▶ Work required
From the first line to the last, repeat the data exactly and drop the pictures.

[Data for analysis — start]

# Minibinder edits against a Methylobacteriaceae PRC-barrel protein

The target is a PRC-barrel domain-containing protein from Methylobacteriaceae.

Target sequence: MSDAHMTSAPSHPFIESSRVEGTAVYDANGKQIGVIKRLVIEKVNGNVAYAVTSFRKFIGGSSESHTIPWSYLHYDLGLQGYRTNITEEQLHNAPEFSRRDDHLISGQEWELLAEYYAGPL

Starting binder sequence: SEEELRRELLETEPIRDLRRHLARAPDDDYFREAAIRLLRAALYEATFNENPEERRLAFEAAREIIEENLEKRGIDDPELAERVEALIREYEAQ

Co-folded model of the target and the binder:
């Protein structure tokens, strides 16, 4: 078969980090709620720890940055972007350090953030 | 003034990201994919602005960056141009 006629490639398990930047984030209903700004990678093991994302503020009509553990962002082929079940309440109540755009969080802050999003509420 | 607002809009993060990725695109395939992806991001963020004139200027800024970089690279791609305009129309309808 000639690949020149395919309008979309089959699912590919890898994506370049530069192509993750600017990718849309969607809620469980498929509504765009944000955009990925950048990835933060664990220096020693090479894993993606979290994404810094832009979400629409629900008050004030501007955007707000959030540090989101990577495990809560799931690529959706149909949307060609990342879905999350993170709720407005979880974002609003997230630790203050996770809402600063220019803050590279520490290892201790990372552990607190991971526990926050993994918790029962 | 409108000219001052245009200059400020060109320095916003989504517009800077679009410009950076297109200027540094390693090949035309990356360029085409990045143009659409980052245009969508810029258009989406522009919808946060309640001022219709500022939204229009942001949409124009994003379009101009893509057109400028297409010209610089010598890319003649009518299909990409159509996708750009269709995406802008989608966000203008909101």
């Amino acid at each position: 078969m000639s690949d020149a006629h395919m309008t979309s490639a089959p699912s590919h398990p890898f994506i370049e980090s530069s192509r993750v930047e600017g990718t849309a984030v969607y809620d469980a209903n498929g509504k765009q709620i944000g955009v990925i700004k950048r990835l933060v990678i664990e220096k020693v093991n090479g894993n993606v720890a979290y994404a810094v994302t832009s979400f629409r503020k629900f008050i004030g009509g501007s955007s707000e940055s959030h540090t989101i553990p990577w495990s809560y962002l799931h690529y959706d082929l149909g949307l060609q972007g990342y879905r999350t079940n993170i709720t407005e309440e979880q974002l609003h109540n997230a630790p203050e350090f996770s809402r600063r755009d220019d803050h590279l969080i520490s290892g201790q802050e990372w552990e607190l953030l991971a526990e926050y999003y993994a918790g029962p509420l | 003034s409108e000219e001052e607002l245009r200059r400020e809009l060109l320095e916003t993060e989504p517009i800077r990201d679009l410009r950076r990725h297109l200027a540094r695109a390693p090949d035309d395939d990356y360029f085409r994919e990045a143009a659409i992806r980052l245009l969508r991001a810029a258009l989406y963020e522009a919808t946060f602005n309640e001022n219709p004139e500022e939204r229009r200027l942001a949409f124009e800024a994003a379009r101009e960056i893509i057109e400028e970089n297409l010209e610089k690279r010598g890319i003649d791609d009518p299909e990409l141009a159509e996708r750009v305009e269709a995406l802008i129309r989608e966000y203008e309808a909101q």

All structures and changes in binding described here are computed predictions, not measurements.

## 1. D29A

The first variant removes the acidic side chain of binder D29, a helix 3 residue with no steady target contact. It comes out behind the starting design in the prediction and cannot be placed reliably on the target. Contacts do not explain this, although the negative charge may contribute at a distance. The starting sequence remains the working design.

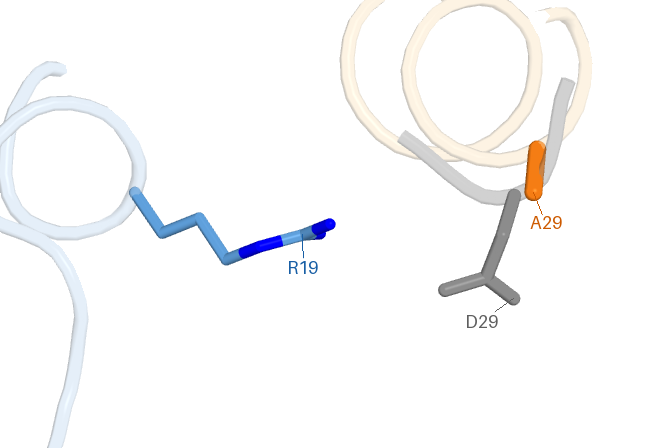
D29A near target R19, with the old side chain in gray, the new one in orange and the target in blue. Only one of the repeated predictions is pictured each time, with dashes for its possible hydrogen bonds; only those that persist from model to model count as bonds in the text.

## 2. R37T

[Data for analysis — finish]

▶ Expected answer
# Minibinder edits against a Methylobacteriaceae PRC-barrel protein

The target is a PRC-barrel domain-containing protein from Methylobacteriaceae.

Target sequence: MSDAHMTSAPSHPFIESSRVEGTAVYDANGKQIGVIKRLVIEKVNGNVAYAVTSFRKFIGGSSESHTIPWSYLHYDLGLQGYRTNITEEQLHNAPEFSRRDDHLISGQEWELLAEYYAGPL

Starting binder sequence: SEEELRRELLETEPIRDLRRHLARAPDDDYFREAAIRLLRAALYEATFNENPEERRLAFEAAREIIEENLEKRGIDDPELAERVEALIREYEAQ

Co-folded model of the target and the binder:
């Protein structure tokens, strides 16, 4: 078969980090709620720890940055972007350090953030 | 003034990201994919602005960056141009 006629490639398990930047984030209903700004990678093991994302503020009509553990962002082929079940309440109540755009969080802050999003509420 | 607002809009993060990725695109395939992806991001963020004139200027800024970089690279791609305009129309309808 000639690949020149395919309008979309089959699912590919890898994506370049530069192509993750600017990718849309969607809620469980498929509504765009944000955009990925950048990835933060664990220096020693090479894993993606979290994404810094832009979400629409629900008050004030501007955007707000959030540090989101990577495990809560799931690529959706149909949307060609990342879905999350993170709720407005979880974002609003997230630790203050996770809402600063220019803050590279520490290892201790990372552990607190991971526990926050993994918790029962 | 409108000219001052245009200059400020060109320095916003989504517009800077679009410009950076297109200027540094390693090949035309990356360029085409990045143009659409980052245009969508810029258009989406522009919808946060309640001022219709500022939204229009942001949409124009994003379009101009893509057109400028297409010209610089010598890319003649009518299909990409159509996708750009269709995406802008989608966000203008909101």
């Amino acid at each position: 078969m000639s690949d020149a006629h395919m309008t979309s490639a089959p699912s590919h398990p890898f994506i370049e980090s530069s192509r993750v930047e600017g990718t849309a984030v969607y809620d469980a209903n498929g509504k765009q709620i944000g955009v990925i700004k950048r990835l933060v990678i664990e220096k020693v093991n090479g894993n993606v720890a979290y994404a810094v994302t832009s979400f629409r503020k629900f008050i004030g009509g501007s955007s707000e940055s959030h540090t989101i553990p990577w495990s809560y962002l799931h690529y959706d082929l149909g949307l060609q972007g990342y879905r999350t079940n993170i709720t407005e309440e979880q974002l609003h109540n997230a630790p203050e350090f996770s809402r600063r755009d220019d803050h590279l969080i520490s290892g201790q802050e990372w552990e607190l953030l991971a526990e926050y999003y993994a918790g029962p509420l | 003034s409108e000219e001052e607002l245009r200059r400020e809009l060109l320095e916003t993060e989504p517009i800077r990201d679009l410009r950076r990725h297109l200027a540094r695109a390693p090949d035309d395939d990356y360029f085409r994919e990045a143009a659409i992806r980052l245009l969508r991001a810029a258009l989406y963020e522009a919808t946060f602005n309640e001022n219709p004139e500022e939204r229009r200027l942001a949409f124009e800024a994003a379009r101009e960056i893509i057109e400028e970089n297409l010209e610089k690279r010598g890319i003649d791609d009518p299909e990409l141009a159509e996708r750009v305009e269709a995406l802008i129309r989608e966000y203008e309808a909101q």

All structures and changes in binding described here are computed predictions, not measurements.

## 1. D29A

The first variant removes the acidic side chain of binder D29, a helix 3 residue with no steady target contact. It comes out behind the starting design in the prediction and cannot be placed reliably on the target. Contacts do not explain this, although the negative charge may contribute at a distance. The starting sequence remains the working design.

D29A near target R19, with the old side chain in gray, the new one in orange and the target in blue. Only one of the repeated predictions is pictured each time, with dashes for its possible hydrogen bonds; only those that persist from model to model count as bonds in the text.

## 2. R37T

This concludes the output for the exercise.